Kasper worked in Berna, Silesia (1930–33), and in Berlin (from 1933). This last period of creation was the most fertile for him.

His wife Ottilie (née Wolf; born 1906) was an artist; they married in 1930. The couple formed part of the Klosterstrasse artists' group from 1933, which also included Hermann Blumenthal, Werner Gilles, Werner Heldt, Käthe Kollwitz, Hermann Teuber and Herbert Tucholski. Artists influenced by Kasper include Blumenthal and Gerhard Marcks.

Between 1943 and 1944 or 1945, he taught sculpture at the School of Art of Braunschweig. The bombardment of that city led him to return to Austria. He died on 28 August 1945 in Braunau from kidney disease.

==Works==
Kasper's sculptures are Neo-Classicist in style, influenced by Adolf Hildebrand; they predominantly depict the human form, including standing, seated and walking figures.

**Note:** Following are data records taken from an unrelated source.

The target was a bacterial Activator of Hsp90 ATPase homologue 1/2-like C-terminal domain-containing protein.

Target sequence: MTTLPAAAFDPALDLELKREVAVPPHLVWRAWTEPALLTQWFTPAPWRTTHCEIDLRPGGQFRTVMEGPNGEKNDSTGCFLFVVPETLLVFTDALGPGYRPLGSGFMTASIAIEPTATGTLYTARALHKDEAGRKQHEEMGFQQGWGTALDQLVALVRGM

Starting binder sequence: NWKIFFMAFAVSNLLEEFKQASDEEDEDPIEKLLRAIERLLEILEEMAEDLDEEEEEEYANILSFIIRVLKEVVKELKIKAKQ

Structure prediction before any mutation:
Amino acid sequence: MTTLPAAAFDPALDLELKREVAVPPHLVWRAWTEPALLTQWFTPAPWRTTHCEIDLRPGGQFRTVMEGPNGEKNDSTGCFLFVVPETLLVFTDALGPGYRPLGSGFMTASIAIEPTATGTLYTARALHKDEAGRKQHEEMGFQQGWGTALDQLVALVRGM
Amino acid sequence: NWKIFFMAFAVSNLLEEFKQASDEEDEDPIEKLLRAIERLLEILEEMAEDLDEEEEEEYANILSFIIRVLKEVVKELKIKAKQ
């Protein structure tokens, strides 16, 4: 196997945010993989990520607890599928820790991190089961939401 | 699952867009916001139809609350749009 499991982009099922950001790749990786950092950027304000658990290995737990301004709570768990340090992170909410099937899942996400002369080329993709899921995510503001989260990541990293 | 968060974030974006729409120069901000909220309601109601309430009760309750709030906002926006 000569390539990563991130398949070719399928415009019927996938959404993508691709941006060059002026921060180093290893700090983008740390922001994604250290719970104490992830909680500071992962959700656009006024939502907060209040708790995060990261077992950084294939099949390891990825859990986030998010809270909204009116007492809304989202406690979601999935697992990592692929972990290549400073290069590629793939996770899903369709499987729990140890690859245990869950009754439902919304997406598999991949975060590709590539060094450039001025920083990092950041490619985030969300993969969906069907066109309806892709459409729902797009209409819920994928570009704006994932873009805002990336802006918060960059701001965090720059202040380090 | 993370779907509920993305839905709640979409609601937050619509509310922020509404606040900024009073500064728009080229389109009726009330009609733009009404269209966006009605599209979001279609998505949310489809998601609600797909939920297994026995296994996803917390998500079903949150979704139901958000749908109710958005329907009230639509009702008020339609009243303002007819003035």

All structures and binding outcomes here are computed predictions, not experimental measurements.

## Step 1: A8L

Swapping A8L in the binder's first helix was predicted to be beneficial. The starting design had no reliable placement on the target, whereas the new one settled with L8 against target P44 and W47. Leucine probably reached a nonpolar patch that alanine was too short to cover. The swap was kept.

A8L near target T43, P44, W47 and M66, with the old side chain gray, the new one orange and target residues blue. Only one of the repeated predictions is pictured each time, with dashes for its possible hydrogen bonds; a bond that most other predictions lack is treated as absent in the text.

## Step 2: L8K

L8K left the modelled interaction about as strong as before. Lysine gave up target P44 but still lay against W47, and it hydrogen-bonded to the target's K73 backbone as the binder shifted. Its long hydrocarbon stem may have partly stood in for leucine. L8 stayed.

Ursel Berger comments in his Grove Art Online biography that the "severe poses" make the figures appear "spellbound". Kasper worked in various materials including bronze, plaster, terracotta and marble. Significant works include Standing Girl (1931), Caryatid (1936), and Kore I and II (1937).

A retrospective was held in Munich City Gallery in 1952. His works were exhibited during Documenta 1 in 1955, the first in the series of Documenta exhibitions in Kassel. Some of his works are held at the Oberösterreichisches Landesmuseum, Linz.